Recorded data
────────────────────────────────────────
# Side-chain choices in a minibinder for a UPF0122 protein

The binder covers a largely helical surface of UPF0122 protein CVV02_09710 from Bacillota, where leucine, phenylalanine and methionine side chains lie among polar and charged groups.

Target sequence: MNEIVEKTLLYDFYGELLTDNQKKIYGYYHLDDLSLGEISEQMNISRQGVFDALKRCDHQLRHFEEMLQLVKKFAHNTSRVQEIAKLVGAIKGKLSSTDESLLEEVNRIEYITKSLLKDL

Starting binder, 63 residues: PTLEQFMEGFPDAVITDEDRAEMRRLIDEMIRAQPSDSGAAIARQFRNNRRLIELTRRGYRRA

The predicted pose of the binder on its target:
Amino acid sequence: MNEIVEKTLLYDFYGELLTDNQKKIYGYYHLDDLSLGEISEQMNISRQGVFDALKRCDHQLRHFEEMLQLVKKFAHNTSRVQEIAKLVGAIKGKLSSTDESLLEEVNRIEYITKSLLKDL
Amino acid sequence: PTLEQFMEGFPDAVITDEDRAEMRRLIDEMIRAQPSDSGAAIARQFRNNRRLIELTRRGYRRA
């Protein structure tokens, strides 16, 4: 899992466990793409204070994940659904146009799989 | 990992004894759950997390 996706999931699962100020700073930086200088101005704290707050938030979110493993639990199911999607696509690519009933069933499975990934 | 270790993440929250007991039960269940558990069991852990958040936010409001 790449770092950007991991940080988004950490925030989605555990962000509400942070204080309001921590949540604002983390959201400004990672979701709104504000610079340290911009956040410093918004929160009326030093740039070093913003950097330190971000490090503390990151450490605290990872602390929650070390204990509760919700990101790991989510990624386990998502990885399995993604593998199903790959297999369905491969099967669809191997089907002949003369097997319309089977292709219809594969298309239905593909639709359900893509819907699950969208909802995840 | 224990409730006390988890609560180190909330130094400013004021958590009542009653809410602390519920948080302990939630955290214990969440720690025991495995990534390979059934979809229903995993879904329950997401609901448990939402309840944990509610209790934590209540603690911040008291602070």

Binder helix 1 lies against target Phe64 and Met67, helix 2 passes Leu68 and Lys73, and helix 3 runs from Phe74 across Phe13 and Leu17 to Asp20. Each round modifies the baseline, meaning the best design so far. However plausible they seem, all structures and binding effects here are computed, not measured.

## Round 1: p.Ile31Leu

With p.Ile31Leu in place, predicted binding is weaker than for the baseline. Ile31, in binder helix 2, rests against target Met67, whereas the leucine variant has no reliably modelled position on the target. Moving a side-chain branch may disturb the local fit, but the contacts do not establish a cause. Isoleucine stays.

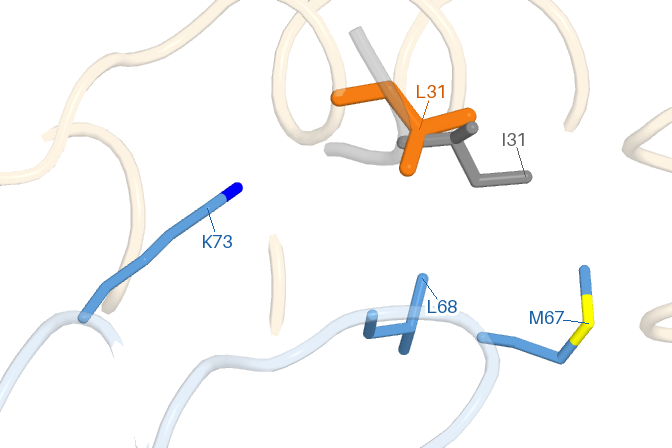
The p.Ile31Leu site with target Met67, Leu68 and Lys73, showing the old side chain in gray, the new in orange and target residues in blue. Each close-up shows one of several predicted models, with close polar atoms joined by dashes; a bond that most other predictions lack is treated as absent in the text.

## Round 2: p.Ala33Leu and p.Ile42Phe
────────────────────────────────────────
What you will do:
Your task is to repeat the records exactly. Begin at their first line and stop after the line containing "The predicted pose".

Response box:
# Side-chain choices in a minibinder for a UPF0122 protein

The binder covers a largely helical surface of UPF0122 protein CVV02_09710 from Bacillota, where leucine, phenylalanine and methionine side chains lie among polar and charged groups.

Target sequence: MNEIVEKTLLYDFYGELLTDNQKKIYGYYHLDDLSLGEISEQMNISRQGVFDALKRCDHQLRHFEEMLQLVKKFAHNTSRVQEIAKLVGAIKGKLSSTDESLLEEVNRIEYITKSLLKDL

Starting binder, 63 residues: PTLEQFMEGFPDAVITDEDRAEMRRLIDEMIRAQPSDSGAAIARQFRNNRRLIELTRRGYRRA

The predicted pose of the binder on its target:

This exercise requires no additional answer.